The data.
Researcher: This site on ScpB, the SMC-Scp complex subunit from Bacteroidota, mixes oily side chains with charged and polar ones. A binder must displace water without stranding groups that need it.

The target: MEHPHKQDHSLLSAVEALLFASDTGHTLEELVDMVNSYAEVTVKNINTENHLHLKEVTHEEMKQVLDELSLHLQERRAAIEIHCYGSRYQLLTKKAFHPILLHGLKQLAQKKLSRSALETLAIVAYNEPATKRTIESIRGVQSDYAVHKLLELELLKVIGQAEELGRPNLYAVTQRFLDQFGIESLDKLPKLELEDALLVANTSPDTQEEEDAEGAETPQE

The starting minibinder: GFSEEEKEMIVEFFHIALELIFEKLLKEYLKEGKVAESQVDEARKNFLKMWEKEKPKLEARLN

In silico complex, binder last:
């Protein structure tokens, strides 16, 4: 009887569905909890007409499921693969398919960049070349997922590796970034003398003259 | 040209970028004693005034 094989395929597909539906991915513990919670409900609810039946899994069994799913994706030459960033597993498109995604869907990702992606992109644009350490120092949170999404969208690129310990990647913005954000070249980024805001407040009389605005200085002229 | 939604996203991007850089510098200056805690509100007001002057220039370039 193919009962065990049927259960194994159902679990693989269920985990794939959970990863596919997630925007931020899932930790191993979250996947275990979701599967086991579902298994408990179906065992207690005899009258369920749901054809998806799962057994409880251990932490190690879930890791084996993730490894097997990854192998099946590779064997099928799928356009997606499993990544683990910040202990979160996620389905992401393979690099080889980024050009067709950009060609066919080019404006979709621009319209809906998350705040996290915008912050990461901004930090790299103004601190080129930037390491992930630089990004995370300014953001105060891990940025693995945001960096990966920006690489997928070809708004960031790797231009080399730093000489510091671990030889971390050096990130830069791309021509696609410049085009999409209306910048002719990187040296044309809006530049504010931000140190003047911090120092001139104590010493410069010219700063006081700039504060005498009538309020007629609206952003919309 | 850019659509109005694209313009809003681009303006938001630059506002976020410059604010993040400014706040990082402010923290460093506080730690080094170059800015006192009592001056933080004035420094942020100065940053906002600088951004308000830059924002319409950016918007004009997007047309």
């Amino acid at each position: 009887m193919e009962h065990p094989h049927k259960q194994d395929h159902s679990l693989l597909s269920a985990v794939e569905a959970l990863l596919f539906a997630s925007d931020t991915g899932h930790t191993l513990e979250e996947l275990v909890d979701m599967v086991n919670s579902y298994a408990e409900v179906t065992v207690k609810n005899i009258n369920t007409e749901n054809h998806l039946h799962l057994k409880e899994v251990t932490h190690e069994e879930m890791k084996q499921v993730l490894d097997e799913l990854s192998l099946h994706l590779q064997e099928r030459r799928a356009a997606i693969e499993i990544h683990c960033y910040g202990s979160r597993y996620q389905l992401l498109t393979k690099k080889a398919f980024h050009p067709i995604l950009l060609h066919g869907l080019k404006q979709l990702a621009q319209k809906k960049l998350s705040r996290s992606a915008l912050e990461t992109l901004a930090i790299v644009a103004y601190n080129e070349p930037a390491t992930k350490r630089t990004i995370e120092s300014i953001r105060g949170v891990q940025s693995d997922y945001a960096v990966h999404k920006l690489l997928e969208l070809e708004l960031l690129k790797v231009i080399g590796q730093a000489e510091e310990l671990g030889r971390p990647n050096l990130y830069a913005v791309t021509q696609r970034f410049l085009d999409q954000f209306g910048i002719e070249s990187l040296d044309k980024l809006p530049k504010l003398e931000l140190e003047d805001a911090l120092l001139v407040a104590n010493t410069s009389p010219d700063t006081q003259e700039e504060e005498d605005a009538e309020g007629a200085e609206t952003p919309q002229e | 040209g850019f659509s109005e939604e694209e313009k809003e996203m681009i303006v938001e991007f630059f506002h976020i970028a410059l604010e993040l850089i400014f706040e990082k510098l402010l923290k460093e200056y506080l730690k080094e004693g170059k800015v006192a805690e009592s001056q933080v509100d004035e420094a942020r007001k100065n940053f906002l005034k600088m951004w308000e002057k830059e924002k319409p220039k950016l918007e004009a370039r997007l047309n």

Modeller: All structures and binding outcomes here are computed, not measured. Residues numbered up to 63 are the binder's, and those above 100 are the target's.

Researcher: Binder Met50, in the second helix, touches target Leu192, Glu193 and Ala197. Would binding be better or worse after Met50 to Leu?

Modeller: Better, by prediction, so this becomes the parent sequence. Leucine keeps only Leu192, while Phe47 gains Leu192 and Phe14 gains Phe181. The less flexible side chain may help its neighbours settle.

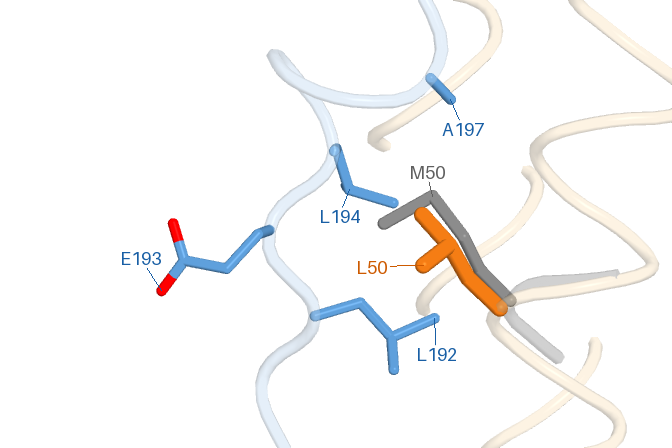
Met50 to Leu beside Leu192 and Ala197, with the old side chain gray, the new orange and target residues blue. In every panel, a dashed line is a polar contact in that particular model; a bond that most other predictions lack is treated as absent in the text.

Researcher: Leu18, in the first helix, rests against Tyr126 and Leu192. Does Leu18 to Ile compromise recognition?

What you are asked to do. Please show every line of the material that contains the string "binding".

Task result.
Modeller: All structures and binding outcomes here are computed, not measured. Residues numbered up to 63 are the binder's, and those above 100 are the target's.
Researcher: Binder Met50, in the second helix, touches target Leu192, Glu193 and Ala197. Would binding be better or worse after Met50 to Leu?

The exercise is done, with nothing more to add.